[Dataset excerpts]
==================================================
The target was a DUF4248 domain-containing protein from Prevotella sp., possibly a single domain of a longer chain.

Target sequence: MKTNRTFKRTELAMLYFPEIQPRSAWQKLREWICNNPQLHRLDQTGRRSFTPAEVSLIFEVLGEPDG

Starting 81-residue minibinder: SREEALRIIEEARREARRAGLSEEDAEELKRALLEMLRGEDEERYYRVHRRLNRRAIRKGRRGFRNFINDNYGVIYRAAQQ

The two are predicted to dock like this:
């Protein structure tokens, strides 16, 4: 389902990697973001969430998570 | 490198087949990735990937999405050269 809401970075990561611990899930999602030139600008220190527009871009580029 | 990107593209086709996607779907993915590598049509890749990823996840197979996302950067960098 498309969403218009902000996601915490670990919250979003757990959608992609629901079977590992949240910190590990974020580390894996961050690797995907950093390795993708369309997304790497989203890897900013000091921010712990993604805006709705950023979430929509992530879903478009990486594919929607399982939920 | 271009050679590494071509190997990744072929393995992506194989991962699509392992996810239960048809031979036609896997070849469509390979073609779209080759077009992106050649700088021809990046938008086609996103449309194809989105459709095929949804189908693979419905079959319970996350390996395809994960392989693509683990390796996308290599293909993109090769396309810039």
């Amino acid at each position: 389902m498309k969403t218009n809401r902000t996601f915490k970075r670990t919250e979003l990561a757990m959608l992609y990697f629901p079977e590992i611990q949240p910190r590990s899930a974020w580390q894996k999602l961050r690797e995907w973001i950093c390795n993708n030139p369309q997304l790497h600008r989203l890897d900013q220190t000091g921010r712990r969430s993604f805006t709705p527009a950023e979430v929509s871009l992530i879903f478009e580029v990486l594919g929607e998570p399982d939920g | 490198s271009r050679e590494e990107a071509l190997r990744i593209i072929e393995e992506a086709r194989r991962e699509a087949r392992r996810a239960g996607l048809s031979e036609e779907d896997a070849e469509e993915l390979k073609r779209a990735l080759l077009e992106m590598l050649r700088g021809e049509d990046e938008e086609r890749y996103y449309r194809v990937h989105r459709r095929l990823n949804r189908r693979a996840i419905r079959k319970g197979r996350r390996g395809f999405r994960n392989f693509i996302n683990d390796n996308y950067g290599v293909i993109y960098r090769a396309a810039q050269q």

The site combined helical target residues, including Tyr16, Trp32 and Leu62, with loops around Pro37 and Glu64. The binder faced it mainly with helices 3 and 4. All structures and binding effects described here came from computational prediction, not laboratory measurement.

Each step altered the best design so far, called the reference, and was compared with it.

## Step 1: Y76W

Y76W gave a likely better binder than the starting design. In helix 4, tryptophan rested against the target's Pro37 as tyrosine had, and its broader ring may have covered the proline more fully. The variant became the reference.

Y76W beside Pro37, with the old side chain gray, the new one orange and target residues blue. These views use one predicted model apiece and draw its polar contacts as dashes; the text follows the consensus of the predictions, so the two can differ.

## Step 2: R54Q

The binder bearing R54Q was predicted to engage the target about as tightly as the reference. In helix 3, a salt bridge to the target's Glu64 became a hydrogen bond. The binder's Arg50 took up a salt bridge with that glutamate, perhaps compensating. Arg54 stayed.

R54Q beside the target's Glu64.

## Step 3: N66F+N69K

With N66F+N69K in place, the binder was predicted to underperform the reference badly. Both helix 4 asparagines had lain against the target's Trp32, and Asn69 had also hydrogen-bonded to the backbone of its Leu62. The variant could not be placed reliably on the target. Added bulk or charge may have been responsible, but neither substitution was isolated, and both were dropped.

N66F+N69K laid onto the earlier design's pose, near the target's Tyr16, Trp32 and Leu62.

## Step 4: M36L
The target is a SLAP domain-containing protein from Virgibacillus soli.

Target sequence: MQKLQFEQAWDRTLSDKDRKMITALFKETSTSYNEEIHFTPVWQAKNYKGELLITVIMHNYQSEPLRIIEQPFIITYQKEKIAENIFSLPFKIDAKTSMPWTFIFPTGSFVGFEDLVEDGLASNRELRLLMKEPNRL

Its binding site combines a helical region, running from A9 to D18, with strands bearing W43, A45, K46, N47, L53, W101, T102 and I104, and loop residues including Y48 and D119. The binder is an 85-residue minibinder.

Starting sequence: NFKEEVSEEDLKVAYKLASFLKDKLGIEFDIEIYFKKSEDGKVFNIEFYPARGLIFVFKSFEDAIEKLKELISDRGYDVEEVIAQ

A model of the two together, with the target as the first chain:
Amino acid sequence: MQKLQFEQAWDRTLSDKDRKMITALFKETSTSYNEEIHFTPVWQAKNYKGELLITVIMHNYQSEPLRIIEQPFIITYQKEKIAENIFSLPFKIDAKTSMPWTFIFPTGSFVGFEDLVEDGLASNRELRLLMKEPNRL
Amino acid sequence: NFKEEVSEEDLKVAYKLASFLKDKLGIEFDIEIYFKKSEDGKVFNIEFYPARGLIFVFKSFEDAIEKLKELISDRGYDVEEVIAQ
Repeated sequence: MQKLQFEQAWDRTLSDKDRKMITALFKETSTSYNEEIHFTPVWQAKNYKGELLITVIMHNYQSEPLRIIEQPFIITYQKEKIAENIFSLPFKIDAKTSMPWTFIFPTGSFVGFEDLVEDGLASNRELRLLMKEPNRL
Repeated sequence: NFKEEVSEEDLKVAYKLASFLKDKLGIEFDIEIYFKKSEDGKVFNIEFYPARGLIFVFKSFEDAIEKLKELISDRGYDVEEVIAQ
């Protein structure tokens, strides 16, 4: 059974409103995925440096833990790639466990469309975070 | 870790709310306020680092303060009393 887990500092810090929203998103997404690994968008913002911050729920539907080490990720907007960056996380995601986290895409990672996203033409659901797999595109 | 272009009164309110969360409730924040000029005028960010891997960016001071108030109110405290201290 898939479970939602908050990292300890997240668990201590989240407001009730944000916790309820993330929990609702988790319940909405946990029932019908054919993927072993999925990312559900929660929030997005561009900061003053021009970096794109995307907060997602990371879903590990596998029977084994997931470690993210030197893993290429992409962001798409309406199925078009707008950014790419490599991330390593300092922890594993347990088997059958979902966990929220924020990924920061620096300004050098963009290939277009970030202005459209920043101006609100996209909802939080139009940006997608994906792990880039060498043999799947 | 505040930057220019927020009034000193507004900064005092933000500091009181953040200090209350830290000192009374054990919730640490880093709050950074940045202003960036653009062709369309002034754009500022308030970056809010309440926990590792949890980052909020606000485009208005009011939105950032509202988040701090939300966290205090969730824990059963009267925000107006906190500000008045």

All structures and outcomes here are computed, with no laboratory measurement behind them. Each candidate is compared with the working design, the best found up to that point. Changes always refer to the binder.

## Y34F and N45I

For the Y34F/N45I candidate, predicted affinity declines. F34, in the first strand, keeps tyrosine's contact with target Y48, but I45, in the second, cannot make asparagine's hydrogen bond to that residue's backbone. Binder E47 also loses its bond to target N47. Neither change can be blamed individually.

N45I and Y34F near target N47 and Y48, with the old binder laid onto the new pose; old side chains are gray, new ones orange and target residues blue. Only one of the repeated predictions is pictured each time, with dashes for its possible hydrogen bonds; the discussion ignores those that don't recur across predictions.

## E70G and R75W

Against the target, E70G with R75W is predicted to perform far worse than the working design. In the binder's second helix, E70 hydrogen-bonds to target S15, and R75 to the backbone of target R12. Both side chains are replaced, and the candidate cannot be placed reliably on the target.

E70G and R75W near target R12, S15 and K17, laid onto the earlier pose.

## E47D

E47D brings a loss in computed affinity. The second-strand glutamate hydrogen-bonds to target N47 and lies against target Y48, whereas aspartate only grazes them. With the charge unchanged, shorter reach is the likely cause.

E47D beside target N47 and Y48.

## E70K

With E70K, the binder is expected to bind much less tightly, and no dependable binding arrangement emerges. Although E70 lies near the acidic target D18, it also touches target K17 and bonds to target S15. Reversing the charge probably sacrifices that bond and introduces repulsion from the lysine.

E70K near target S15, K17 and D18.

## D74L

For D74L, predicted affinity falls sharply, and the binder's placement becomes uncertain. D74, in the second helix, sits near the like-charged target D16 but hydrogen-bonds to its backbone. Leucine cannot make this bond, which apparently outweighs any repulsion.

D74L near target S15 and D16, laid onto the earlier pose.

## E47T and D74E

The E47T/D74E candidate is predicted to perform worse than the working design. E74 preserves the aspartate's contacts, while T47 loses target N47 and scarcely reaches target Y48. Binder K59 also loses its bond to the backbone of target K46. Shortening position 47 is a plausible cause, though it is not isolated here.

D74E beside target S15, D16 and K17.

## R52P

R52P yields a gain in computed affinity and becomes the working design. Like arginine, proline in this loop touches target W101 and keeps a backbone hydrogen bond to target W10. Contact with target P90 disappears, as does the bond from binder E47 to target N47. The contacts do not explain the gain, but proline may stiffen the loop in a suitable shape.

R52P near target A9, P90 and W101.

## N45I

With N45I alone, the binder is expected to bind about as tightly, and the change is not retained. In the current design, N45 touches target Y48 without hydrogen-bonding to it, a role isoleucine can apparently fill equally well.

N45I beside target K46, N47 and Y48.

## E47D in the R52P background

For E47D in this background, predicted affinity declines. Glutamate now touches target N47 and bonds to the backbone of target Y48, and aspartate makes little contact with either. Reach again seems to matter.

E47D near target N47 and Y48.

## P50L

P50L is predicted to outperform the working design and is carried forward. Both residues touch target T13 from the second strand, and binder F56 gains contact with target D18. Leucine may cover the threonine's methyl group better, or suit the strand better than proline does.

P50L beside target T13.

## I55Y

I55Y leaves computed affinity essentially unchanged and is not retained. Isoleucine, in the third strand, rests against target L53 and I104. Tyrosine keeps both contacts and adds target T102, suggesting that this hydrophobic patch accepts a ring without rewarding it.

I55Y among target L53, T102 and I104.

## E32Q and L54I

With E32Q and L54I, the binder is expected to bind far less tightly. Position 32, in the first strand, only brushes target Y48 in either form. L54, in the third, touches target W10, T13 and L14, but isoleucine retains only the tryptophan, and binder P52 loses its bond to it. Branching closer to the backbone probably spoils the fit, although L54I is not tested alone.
==================================================
• _Problem requirements_: What you return must be an exact retyping of the lines above starting at the line with "## Step 1: Y76W" and ending at the line with "Y76W gave a", and nothing besides.

• _Final answer_:
## Step 1: Y76W

Y76W gave a likely better binder than the starting design. In helix 4, tryptophan rested against the target's Pro37 as tyrosine had, and its broader ring may have covered the proline more fully. The variant became the reference.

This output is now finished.